要她嫁给清黎,着实是不可能的,他也不是真的想娶青画,只不过是见不得青画好罢了——可青画有什么值得别人嫉妒的,她过的浑浑噩噩,还不如他成天醉生梦死呢。
稍作梳洗,青画决定去战斗了!
只是大门一开,却看到子非顶着张晚娘脸在青萝院门外一圈又一圈的徘徊,嘴里还在念叨着什么。
“呦,子非,你起的挺早的呀!”
“公主!”子非的眼睛一亮,就向她扑过来,“公主,您终于醒了!”
……她就没睡好不好。
“哦……哦,你有什么事呢?”
子非犹豫了一下,硬着头皮脸色难看道:“公主,您去看看君上吧!”
“不去。”青画想也没想就这么回答了,她去找他他不见,如今她识相了,他又求着她去了,青画就算是想去……好歹也要先装上一番是不是?
嗯,就是这样!
子非面露难色,欲言又止道:“公主……”
“你这表情……怎么跟吃了屎似的?”于是青画成功看见子非皱着鼻子,脸色铁青跟真的吃了屎一样臭了,青画拍拍他的肩,心情大好道,“子非,告诉你家君上,我现在要去找清黎了!”
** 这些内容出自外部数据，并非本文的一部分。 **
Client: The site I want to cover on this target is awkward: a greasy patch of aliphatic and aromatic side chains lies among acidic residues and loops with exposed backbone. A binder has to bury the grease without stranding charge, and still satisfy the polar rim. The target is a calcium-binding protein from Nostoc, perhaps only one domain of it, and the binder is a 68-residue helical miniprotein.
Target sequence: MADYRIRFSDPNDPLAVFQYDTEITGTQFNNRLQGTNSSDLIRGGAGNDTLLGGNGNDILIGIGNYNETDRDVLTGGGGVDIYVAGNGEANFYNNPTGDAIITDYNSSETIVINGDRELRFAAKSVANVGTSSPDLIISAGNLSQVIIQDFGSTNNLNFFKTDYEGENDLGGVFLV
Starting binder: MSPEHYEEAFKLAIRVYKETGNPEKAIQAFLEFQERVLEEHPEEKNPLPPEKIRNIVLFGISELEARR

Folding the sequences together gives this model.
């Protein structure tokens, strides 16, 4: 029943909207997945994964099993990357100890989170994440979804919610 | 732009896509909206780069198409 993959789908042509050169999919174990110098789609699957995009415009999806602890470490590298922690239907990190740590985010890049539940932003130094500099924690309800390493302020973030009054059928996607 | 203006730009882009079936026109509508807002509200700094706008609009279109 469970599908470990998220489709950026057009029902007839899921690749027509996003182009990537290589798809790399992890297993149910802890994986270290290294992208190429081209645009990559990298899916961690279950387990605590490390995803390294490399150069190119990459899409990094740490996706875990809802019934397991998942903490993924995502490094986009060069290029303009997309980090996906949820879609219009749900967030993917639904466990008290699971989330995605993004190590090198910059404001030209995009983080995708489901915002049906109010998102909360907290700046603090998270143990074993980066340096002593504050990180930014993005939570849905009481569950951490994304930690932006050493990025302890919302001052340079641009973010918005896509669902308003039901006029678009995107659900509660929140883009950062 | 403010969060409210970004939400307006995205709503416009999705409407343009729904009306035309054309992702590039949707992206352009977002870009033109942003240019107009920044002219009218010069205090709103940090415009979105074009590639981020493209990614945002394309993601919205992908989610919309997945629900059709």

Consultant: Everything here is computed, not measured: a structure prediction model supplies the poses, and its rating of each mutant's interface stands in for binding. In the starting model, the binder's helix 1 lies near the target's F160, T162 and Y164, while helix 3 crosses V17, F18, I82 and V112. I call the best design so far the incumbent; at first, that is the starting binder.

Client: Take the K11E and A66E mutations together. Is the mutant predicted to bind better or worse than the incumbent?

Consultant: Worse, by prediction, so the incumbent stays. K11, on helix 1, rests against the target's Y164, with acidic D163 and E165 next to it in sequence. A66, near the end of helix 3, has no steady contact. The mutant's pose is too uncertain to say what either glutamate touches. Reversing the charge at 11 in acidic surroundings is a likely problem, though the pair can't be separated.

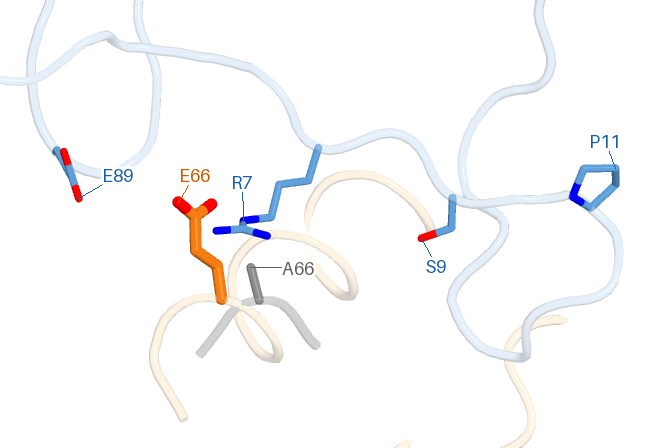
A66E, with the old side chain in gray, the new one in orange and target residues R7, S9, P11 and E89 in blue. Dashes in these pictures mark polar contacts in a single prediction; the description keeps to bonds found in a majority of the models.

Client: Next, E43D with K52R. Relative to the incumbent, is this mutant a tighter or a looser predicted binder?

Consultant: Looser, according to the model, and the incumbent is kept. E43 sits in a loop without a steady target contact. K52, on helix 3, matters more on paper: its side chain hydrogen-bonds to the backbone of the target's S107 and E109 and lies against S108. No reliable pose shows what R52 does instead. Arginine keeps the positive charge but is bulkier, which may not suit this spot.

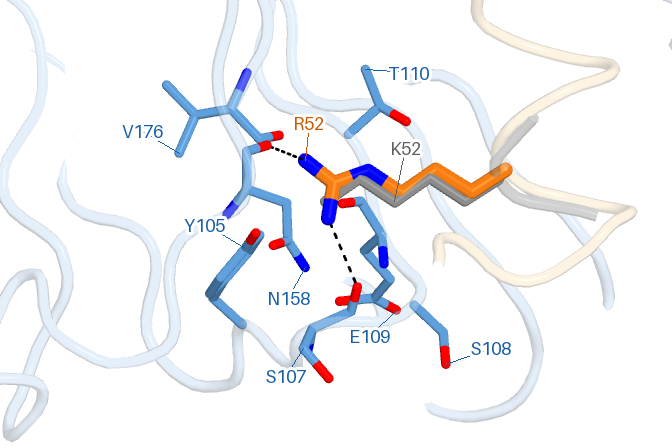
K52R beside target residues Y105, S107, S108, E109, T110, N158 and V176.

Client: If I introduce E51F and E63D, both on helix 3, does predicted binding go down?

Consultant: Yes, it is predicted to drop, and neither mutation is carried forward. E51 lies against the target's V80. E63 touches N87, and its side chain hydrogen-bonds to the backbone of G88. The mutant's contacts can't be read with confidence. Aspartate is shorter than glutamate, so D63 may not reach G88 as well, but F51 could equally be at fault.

子非别开脑袋,青画哼着小曲儿蹦哒着就要走,他又挤豆子似的来了一句,“公主,您去看看君上吧,君上……君上……君上他病了。”
青画不可置信的回头,白东留……还能病了?
老实说,从小到大她和东留相处了这么多年了,除了他受伤休养,她还真没见他病倒过,这太过新奇,以至于她的嘴角一下子就扬起来了,高兴的有些太不掩人耳目了。
“真病了?”
“真的病了,睡着了还一直在喊公主的名字。”
青画眯着眼嘿嘿一笑,“不行,我得去瞧瞧他,东留病了,多难得呀~”
子非:“公、公主……我怎么觉得您特别开心,是因为君上喊您的名字了?”
青画瞥了他一眼,欢快的去看东留了,之前的什么仇什么怨……谁还记得!
“东留?东留?”青画猫着腰推开门,房间里一片寂静,只有书桌上香炉里余烟袅袅,而平日里就坐在香炉后偷懒的东留此刻却不在。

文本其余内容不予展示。